• _Study material_
^^^^^^^^
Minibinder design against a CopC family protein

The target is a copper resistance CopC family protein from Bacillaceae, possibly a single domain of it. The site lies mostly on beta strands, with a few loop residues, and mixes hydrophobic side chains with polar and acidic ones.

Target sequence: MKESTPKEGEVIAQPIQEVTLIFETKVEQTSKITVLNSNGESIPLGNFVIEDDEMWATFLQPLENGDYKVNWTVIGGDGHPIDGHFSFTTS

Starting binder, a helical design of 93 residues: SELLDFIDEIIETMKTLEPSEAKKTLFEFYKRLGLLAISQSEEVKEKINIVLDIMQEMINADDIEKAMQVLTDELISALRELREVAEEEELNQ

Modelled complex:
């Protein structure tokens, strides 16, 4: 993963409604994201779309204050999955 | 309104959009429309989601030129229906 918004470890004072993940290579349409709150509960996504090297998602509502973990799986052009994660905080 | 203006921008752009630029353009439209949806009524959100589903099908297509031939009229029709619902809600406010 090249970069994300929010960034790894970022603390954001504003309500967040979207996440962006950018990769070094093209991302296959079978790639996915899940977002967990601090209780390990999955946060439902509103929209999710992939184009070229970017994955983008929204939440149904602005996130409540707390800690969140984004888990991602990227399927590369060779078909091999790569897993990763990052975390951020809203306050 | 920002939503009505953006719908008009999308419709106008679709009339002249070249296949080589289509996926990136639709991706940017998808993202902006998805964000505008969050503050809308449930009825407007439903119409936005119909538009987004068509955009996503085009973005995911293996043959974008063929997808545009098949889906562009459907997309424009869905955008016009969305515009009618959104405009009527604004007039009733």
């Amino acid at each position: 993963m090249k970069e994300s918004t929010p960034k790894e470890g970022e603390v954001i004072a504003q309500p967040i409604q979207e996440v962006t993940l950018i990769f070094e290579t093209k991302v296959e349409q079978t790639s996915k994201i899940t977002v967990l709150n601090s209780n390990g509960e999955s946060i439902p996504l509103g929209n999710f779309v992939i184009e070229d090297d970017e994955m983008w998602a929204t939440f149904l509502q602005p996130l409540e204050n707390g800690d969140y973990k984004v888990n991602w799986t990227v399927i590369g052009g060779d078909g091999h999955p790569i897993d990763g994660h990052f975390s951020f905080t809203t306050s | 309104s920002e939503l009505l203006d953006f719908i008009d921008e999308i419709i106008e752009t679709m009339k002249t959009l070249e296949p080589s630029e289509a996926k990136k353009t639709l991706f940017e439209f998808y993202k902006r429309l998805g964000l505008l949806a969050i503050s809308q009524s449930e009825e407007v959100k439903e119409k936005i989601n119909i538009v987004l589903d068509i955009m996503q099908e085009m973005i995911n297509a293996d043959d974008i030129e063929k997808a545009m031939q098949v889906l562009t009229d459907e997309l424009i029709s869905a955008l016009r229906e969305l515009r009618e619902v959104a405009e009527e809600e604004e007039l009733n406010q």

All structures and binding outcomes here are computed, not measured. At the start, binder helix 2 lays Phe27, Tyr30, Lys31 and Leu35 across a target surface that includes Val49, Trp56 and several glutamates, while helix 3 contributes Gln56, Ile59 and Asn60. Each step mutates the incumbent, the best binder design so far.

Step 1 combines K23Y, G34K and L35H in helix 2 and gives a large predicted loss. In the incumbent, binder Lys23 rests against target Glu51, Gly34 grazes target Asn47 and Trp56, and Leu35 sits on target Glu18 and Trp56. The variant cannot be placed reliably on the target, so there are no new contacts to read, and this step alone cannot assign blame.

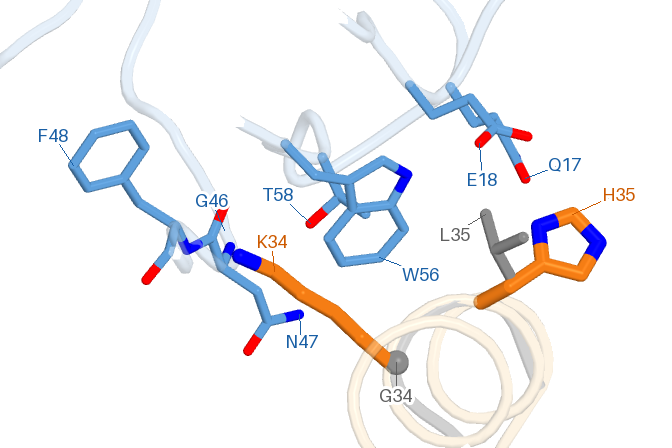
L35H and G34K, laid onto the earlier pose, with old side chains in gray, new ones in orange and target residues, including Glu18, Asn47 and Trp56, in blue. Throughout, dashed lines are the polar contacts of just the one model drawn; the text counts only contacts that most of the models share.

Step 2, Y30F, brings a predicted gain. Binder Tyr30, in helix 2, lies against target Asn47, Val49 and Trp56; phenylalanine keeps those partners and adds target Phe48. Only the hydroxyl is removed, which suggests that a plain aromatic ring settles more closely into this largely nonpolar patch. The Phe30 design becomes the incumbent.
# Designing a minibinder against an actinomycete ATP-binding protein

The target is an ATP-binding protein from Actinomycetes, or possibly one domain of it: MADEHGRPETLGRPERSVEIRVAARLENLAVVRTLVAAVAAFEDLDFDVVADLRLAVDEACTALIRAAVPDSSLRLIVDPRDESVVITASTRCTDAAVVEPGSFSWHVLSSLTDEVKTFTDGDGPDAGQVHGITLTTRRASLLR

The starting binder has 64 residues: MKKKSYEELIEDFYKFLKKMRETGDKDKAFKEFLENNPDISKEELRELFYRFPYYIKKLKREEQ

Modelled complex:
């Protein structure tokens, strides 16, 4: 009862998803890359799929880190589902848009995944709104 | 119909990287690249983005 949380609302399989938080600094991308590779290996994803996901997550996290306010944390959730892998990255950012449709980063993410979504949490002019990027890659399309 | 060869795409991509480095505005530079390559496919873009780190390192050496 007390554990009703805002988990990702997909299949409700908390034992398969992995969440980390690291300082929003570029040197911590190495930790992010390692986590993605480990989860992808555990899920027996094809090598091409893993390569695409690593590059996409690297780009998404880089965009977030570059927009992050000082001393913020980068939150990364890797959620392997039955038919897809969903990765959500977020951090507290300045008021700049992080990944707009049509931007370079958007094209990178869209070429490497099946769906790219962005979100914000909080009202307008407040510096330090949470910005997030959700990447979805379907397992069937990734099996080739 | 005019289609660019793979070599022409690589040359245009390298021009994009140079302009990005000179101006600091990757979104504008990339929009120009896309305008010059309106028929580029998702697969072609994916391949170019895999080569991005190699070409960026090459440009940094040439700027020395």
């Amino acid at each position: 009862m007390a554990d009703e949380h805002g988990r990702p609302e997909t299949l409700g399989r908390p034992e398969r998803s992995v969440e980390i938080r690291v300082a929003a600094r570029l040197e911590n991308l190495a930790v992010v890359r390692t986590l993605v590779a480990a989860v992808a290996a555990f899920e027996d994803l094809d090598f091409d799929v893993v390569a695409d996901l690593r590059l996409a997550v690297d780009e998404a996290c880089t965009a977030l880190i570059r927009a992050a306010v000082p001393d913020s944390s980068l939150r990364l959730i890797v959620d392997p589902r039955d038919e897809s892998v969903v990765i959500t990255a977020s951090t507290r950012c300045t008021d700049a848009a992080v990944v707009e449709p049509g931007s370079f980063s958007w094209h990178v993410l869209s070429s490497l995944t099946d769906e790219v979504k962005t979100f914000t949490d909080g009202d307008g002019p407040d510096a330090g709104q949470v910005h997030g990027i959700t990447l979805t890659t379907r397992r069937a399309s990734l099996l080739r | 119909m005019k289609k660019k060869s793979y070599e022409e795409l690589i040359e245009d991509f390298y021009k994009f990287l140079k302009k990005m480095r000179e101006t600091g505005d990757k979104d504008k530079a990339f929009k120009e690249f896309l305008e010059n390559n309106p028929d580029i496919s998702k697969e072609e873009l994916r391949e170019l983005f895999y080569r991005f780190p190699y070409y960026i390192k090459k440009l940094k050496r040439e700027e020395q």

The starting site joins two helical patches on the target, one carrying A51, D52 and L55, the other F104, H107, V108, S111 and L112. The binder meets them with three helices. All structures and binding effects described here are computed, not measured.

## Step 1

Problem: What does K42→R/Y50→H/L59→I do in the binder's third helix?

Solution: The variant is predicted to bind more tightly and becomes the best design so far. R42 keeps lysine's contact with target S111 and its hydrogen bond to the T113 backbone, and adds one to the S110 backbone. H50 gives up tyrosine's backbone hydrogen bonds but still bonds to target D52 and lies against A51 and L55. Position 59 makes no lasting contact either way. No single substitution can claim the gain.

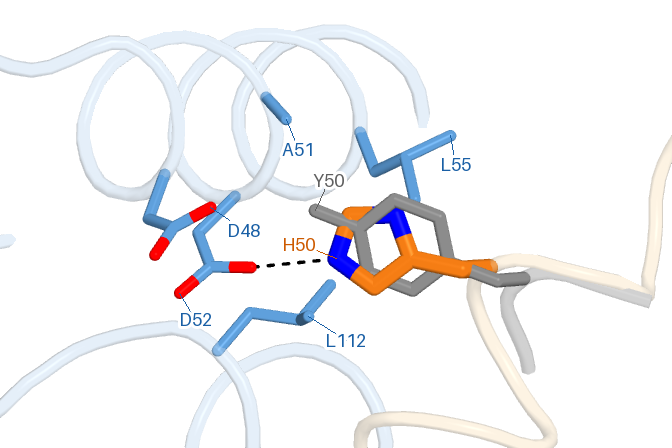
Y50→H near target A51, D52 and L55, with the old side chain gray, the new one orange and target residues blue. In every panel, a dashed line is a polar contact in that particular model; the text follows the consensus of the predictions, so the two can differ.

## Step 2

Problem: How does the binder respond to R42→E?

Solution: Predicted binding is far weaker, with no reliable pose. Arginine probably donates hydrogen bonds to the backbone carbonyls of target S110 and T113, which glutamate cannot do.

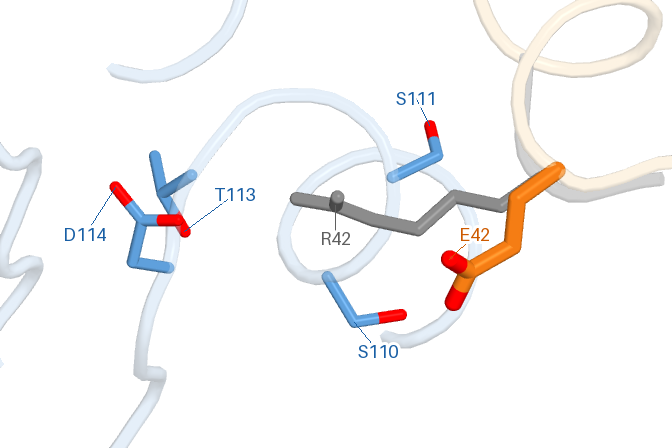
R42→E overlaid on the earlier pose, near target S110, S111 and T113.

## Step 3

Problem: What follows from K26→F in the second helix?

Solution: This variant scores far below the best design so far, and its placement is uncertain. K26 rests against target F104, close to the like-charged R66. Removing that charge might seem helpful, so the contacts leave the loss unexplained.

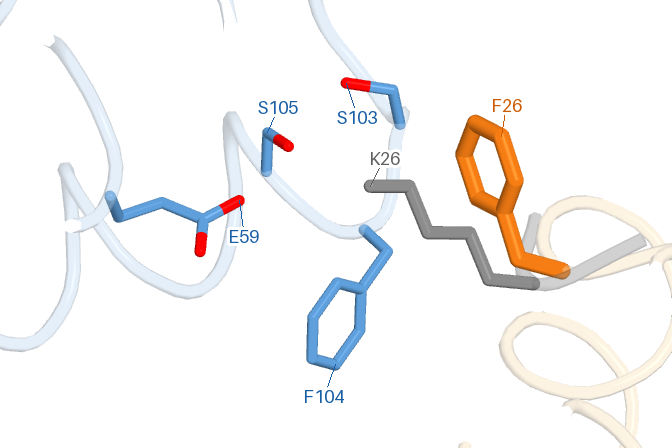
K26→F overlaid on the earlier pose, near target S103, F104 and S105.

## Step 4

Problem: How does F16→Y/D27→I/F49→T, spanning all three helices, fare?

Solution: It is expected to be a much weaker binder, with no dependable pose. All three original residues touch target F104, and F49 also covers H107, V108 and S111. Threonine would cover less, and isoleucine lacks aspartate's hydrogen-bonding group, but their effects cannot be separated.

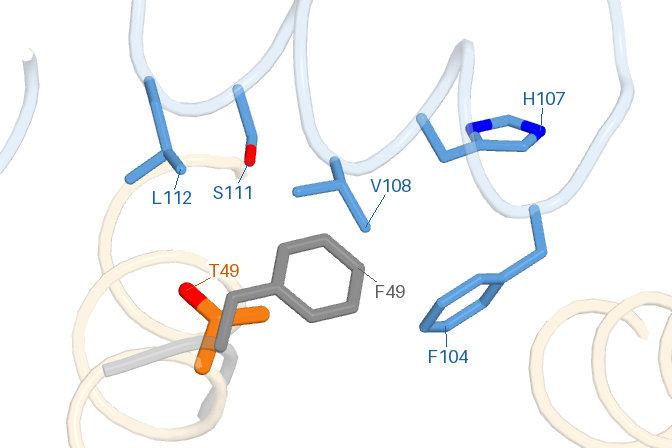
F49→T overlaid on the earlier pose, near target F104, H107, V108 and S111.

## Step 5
^^^^^^^^
Only the number is required: state how many lines of the entries hold the word "possibly".

• _Written solution_
2